**TRY IT**: The line containing "F to W at position 54 beside" and every line after it, through the last line of the records, are to be transcribed exactly, and nothing else.

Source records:
>>

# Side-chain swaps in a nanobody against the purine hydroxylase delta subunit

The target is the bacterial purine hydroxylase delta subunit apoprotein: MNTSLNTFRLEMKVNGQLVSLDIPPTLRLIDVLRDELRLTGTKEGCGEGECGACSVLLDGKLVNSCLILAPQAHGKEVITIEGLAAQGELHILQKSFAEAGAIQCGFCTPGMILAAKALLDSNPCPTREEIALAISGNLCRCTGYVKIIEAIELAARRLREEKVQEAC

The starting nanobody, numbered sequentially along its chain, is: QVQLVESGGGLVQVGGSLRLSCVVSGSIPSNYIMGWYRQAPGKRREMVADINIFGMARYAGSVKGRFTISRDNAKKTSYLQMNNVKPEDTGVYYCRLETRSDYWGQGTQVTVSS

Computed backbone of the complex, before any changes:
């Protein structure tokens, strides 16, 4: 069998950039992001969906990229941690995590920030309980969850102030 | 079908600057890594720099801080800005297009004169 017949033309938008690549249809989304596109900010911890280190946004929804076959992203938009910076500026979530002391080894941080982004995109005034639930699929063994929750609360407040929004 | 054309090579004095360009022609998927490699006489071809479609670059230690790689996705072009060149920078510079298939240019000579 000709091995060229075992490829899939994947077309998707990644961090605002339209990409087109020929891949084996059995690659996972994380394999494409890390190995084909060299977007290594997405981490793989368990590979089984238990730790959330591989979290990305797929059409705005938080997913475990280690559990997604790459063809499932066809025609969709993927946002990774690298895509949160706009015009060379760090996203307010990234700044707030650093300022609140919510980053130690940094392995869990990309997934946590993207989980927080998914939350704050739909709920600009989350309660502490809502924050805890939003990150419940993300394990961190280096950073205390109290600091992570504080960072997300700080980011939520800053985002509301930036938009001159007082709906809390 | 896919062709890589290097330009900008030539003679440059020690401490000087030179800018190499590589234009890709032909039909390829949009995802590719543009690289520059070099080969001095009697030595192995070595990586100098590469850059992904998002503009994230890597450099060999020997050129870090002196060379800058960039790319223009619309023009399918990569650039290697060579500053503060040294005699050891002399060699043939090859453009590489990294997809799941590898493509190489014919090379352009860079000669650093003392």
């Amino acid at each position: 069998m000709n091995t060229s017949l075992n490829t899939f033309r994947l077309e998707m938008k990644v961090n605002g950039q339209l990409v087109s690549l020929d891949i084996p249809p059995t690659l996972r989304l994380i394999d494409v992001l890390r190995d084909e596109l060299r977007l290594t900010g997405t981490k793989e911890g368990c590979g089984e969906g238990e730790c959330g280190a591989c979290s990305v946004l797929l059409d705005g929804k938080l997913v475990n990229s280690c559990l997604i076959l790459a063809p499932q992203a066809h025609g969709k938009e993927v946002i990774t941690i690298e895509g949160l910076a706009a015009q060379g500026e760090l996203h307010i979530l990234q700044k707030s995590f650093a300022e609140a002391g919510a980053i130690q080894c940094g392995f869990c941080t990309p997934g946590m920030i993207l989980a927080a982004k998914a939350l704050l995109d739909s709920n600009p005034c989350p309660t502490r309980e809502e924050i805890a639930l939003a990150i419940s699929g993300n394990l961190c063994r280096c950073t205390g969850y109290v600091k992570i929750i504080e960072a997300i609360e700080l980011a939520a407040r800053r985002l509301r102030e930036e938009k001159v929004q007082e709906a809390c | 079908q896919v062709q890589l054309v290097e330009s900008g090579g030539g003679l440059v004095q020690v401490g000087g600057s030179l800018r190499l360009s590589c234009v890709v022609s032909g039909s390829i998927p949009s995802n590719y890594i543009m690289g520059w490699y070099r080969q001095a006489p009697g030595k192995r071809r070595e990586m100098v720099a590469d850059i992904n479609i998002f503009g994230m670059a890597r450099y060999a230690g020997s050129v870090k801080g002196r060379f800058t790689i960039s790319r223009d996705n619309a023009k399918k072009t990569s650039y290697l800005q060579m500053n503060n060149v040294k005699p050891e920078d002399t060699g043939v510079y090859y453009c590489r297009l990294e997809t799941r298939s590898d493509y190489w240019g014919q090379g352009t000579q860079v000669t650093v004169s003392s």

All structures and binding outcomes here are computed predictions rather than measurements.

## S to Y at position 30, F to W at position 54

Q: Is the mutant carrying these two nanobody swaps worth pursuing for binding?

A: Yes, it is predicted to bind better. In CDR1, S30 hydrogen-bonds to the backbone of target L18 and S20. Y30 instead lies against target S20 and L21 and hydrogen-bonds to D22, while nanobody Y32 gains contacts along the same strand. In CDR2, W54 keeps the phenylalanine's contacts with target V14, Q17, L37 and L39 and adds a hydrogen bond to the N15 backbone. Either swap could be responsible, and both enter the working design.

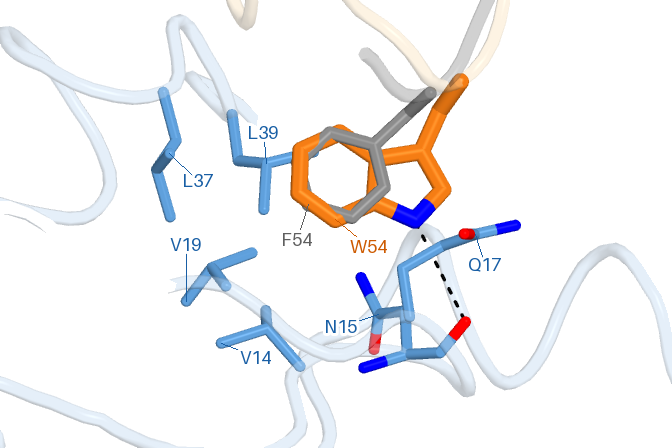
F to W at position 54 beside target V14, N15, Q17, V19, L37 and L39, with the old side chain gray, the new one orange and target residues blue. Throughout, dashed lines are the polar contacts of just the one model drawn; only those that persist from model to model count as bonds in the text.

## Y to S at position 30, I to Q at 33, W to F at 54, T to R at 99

<<

**SOLUTION TO THE PROBLEM**:
F to W at position 54 beside target V14, N15, Q17, V19, L37 and L39, with the old side chain gray, the new one orange and target residues blue. Throughout, dashed lines are the polar contacts of just the one model drawn; only those that persist from model to model count as bonds in the text.

## Y to S at position 30, I to Q at 33, W to F at 54, T to R at 99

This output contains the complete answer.